Das ist das Signal für Michael Knight alias David Hasselhoff, alles stehen- und liegenzulassen, die Frauen mit dem Haarspray der 1980er Jahre in der Frisur auf später zu vertrösten und ans Cockpit von "K.I.T.T." zu hechten. Denn Devon ist der Chef, es gibt neues Unrecht, das gesühnt sein will. Wenn eines der schwarzen Autos in Tailfingen heute diesen kurzen Satz ausspricht, dann vergisst sein Besitzer um ein Haar die Wirklichkeit und tut ein Gleiches.

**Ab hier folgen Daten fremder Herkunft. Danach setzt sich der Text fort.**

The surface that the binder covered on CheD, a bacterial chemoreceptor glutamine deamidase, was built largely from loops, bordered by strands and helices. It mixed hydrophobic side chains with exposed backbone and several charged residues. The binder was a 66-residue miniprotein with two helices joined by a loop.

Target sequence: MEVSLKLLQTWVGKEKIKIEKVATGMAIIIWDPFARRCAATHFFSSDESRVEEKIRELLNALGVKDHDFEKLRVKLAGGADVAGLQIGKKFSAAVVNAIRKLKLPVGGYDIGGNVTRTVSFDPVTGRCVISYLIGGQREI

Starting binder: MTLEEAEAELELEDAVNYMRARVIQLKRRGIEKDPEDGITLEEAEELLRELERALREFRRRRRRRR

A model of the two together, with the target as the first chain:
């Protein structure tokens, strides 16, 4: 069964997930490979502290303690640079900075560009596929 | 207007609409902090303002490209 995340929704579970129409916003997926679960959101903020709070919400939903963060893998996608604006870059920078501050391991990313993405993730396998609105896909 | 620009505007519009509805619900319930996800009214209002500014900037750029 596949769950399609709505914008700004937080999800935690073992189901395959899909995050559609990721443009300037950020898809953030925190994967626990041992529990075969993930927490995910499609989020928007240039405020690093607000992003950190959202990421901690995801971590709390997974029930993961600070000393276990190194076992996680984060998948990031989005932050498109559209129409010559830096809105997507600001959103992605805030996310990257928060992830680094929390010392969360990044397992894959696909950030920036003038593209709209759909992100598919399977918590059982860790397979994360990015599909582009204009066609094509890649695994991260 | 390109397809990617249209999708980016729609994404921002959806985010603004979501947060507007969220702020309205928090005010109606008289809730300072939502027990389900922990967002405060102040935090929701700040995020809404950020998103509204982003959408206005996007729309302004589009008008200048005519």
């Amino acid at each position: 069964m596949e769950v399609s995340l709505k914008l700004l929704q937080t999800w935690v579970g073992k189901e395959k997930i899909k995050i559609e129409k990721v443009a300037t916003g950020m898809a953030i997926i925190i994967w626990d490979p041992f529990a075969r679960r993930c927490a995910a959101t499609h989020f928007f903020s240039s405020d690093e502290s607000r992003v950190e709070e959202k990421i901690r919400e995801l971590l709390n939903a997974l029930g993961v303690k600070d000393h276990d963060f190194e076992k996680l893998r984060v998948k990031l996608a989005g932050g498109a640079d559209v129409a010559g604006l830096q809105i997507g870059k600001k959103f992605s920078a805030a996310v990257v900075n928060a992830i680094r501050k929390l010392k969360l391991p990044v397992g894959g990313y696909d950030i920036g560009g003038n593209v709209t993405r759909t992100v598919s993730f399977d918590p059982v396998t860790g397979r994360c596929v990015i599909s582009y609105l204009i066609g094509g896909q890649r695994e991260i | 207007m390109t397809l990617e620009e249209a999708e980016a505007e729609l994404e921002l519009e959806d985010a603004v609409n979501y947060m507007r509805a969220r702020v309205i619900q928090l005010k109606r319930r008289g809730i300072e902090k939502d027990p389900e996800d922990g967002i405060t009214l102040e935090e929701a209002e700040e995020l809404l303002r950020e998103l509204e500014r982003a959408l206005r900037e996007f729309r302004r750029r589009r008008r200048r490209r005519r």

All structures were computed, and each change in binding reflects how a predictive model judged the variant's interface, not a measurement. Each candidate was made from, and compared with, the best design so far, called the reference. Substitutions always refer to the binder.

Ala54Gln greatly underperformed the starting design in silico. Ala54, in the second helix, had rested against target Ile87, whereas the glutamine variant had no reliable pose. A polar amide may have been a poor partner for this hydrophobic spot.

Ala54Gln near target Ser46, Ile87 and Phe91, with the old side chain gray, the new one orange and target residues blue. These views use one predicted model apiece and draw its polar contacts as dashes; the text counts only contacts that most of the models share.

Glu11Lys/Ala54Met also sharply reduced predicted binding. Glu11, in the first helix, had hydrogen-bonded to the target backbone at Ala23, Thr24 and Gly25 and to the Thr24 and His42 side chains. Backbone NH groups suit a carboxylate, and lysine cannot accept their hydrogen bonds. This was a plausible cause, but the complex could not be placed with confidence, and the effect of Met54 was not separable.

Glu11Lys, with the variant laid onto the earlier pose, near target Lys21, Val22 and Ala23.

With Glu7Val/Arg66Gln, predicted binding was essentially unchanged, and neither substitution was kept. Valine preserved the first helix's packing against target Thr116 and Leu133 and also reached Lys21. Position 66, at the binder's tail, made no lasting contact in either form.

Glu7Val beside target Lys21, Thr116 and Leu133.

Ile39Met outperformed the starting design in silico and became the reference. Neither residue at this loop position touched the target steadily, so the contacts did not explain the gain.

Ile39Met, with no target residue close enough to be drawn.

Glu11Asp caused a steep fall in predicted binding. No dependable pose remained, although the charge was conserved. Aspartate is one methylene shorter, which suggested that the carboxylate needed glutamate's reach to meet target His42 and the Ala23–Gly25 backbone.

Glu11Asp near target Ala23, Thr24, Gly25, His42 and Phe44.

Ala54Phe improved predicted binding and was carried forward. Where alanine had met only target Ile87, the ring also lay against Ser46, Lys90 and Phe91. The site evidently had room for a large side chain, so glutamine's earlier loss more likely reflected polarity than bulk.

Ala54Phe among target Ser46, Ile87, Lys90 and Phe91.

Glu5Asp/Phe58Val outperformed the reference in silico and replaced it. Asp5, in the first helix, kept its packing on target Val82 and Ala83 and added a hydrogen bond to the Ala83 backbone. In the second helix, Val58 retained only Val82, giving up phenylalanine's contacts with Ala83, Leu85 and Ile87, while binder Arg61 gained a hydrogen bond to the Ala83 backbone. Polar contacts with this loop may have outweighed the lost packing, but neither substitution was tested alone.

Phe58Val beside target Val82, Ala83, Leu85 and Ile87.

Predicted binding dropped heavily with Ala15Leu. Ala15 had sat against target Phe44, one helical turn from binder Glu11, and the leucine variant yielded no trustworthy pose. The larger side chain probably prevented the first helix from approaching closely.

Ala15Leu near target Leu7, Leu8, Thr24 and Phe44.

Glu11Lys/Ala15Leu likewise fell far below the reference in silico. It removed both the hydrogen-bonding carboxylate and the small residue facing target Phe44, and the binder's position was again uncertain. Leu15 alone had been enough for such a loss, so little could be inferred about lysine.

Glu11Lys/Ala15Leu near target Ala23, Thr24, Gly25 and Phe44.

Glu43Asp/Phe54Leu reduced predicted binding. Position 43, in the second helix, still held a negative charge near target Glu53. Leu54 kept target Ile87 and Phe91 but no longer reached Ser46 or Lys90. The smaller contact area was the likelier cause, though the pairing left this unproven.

Drinnen im Cockpit leuchtet es und blinkt es, es gibt Bildschirme, Schieber, Displays, bunte Knöpfe zuhauf. Und vielleicht noch etwas anderes: "Uns geht es nur ums Auto", sagt ein "Knight Rider". "Mit David Hasselhoff hat das alles nichts zu tun." Trotzdem kann es vorkommen, dass in einem solchen Cockpit auch eine CD liegt. Dass Hasselhoff vom Größenwahn besessen war, als er erklärte, der Fall der Berliner Mauer sei sein Verdienst, weiß David Höhm nur zu gut. Dennoch braust er doch auch einmal gerne über die Autobahn und hört sich in seinem "K.I.T.T." den einzigen Superhit an, den Hasselhoff je hatte: "Ive been looking for freedom." Eigentlich könnte er den Song auch über die Außenlautsprecher seines Wunderautos abspielen und die ganze Umgebung mit ihm beglücken. Aber: "So verrückt sind wir dann doch nicht."